Слушай, – потерял терпение Дима, – за тобой охотится какой-то маньяк, псих, у которого неизвестно что на уме, – а ты фордыбачишься. Это, Надя, не игрушки. Едем домой без разговоров. И если ты будешь изображать из себя маленькую девочку – «я не поеду, хочу в кино!..» – мне придется остаться дома с тобой.
– Пожалуйста, оставайся.
– Тогда я тебе, как маленькой, – продолжал Дима, – буду читать весь вечер «Курочку Рябу». Или «Колобка».
– Нет у меня дома никакого «Колобка»… Да ладно, езжай, – вздохнула Надя. – Я себе и без «Курочки Рябы» найду занятие.
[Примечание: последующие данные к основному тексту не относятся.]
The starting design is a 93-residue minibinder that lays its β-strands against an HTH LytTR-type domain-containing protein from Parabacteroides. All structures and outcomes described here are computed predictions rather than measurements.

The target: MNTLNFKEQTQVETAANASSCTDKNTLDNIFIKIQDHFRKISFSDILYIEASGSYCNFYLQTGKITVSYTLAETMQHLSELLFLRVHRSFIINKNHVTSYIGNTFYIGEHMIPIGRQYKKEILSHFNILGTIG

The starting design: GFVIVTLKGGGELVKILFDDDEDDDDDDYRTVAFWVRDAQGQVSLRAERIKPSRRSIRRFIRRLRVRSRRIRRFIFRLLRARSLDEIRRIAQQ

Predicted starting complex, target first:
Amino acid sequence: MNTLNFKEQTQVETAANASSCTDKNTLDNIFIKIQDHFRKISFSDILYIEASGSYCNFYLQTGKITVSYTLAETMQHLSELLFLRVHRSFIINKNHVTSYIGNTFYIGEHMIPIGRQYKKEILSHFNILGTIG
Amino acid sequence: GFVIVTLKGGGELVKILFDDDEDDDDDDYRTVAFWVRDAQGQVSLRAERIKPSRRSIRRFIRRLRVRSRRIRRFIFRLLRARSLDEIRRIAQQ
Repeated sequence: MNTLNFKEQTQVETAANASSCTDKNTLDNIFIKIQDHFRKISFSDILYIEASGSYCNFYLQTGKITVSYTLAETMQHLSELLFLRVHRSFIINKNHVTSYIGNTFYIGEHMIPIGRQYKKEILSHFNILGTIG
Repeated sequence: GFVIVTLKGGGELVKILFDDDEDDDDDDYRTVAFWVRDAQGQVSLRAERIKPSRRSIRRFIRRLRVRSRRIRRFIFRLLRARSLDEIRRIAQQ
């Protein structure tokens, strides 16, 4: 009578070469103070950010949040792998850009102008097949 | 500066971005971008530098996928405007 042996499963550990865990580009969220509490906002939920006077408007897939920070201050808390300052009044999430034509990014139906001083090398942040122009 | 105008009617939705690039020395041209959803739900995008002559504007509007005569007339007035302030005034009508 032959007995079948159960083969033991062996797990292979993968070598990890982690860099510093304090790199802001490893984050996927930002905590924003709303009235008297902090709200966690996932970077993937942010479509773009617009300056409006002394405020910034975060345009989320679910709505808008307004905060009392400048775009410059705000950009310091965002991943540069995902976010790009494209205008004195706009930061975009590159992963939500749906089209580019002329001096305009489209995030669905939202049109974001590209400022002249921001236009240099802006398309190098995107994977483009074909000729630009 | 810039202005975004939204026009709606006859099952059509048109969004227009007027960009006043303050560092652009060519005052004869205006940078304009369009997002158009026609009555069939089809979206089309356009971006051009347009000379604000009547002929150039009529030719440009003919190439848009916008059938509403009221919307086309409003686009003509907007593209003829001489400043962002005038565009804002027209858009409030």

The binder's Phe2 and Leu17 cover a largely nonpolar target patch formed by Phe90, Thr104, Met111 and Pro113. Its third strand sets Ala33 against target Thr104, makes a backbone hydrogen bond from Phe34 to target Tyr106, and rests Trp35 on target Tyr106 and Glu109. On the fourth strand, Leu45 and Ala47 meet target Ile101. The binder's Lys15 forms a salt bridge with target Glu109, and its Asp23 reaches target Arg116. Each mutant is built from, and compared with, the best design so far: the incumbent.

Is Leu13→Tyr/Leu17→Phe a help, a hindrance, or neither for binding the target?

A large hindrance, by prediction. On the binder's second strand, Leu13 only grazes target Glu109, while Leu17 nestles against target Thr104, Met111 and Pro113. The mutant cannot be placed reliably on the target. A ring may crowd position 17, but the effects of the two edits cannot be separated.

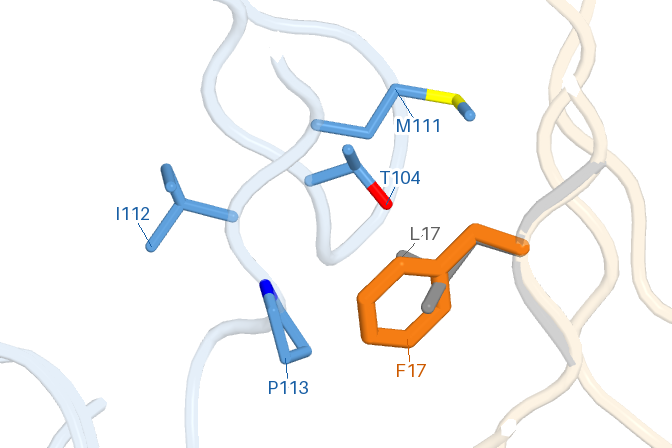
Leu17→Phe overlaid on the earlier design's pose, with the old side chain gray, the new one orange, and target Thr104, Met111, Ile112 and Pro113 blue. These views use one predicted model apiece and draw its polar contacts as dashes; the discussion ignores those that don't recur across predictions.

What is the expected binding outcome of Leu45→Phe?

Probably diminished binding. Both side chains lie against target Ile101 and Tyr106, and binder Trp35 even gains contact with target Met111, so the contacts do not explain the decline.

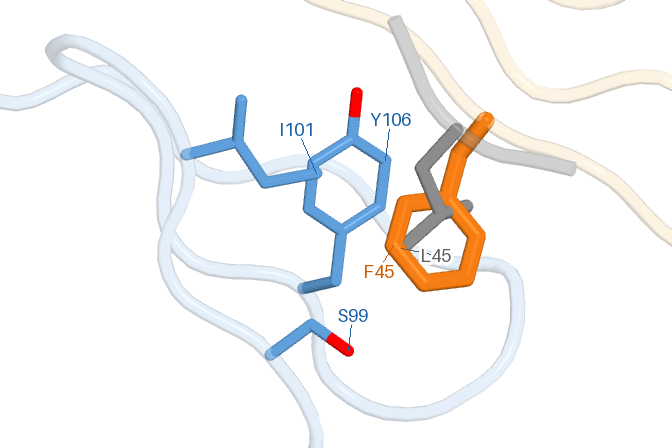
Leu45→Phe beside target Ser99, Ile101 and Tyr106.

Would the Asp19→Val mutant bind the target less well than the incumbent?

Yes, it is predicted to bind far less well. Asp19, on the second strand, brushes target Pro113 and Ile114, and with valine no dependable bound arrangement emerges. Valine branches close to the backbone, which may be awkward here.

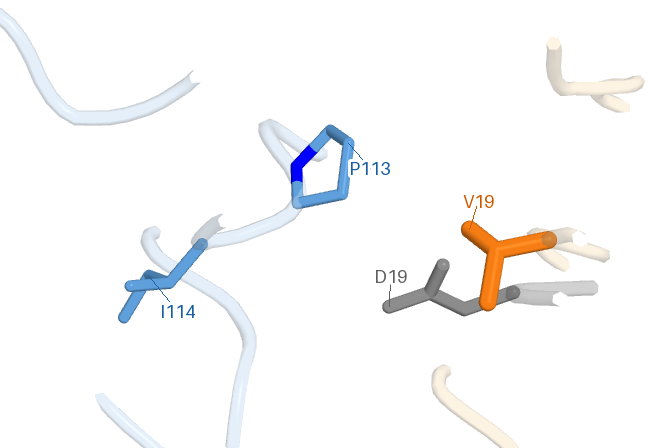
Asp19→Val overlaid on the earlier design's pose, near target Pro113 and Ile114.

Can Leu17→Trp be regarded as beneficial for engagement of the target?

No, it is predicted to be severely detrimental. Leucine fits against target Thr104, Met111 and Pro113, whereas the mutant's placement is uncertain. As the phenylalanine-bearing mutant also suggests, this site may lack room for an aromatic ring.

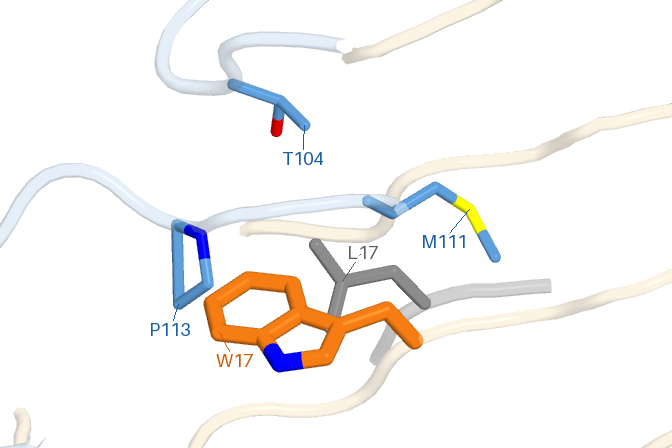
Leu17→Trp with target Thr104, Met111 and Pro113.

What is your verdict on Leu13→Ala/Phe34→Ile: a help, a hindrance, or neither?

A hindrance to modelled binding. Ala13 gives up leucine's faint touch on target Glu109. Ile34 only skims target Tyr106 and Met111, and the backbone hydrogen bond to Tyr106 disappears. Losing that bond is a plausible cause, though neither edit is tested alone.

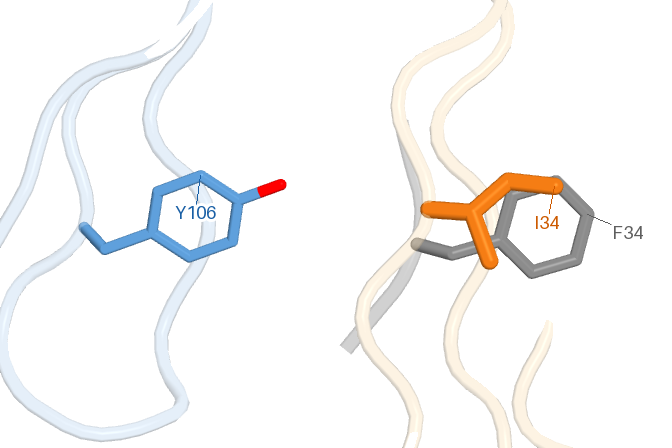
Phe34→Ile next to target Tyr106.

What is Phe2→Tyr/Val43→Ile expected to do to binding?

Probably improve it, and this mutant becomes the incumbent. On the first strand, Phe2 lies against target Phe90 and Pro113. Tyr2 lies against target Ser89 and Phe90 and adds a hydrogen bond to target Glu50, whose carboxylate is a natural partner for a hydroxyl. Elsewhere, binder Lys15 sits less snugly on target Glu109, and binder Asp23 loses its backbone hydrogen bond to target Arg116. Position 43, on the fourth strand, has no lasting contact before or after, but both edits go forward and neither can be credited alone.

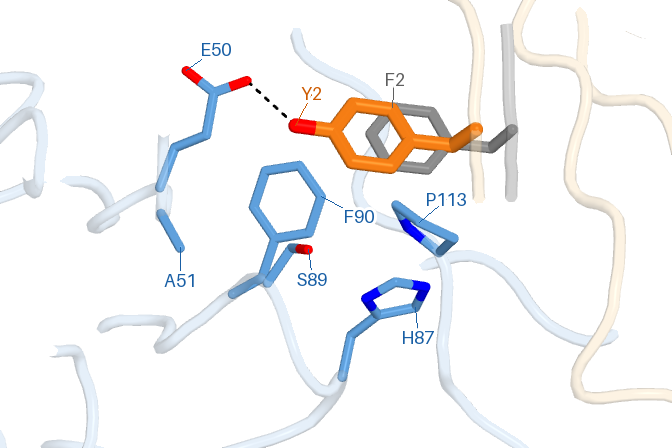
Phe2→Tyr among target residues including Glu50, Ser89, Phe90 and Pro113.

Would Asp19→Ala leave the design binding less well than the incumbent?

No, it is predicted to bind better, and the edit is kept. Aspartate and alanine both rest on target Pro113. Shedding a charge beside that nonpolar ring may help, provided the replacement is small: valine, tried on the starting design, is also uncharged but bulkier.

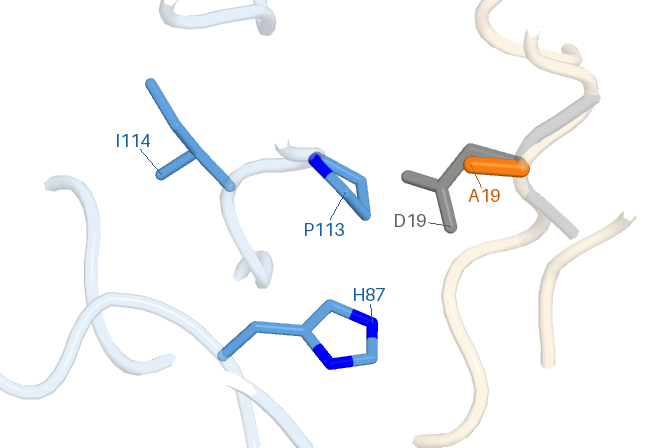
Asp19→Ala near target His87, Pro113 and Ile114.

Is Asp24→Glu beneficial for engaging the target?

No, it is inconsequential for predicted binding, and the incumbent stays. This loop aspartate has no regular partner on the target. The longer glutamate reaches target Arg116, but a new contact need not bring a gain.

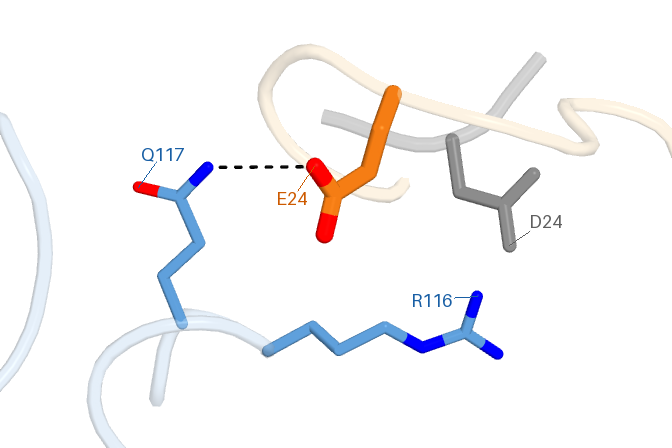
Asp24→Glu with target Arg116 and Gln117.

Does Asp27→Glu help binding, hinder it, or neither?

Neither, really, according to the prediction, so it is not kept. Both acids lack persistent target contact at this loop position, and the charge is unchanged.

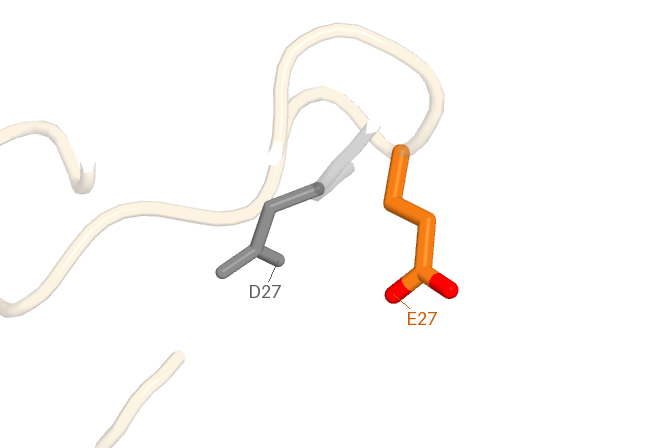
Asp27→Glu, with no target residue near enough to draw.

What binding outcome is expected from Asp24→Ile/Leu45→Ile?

Мне не привыкать.
Дима в тот день возвратился домой глубоко за полночь. Надя уже спала и сквозь сон слышала, как хлопнула дверь, как началось радостное тявканье и прыжки Родиона.
Потом загудела микроволновка – Полуянов подогревал себе ужин, вчерашнюю картошку с мясом. Раздалось звяканье «дежурной» бутылки водки – видать, он решил выпить целебного народного средства с устатку. Надежде захотелось встать, поцеловать любимого в непослушные волосы на затылке – но сон оказался сильнее, и она только на другой бок перевернулась и соскользнула в теплый и черный мешок.
Затем, спустя, как ей показалось, изрядное время, Димочка плюхнулся рядом, натянул на себя одеяло и немедленно захрапел, лежа на спине. Надя проснулась, досадливо перевернула тяжелого со сна, словно колода, Полуянова на бок (он хрюкнул и стих), а сама встала в туалет.
Заглянула на кухню. Димочка – вот умница, начинает поддаваться дрессировке – не только посуду за собой убрал, но и помыл ее, и стол вытер. Часы показывали половину третьего. Родион грустно и одиноко спал в уголке, свернувшись в подобие клубка.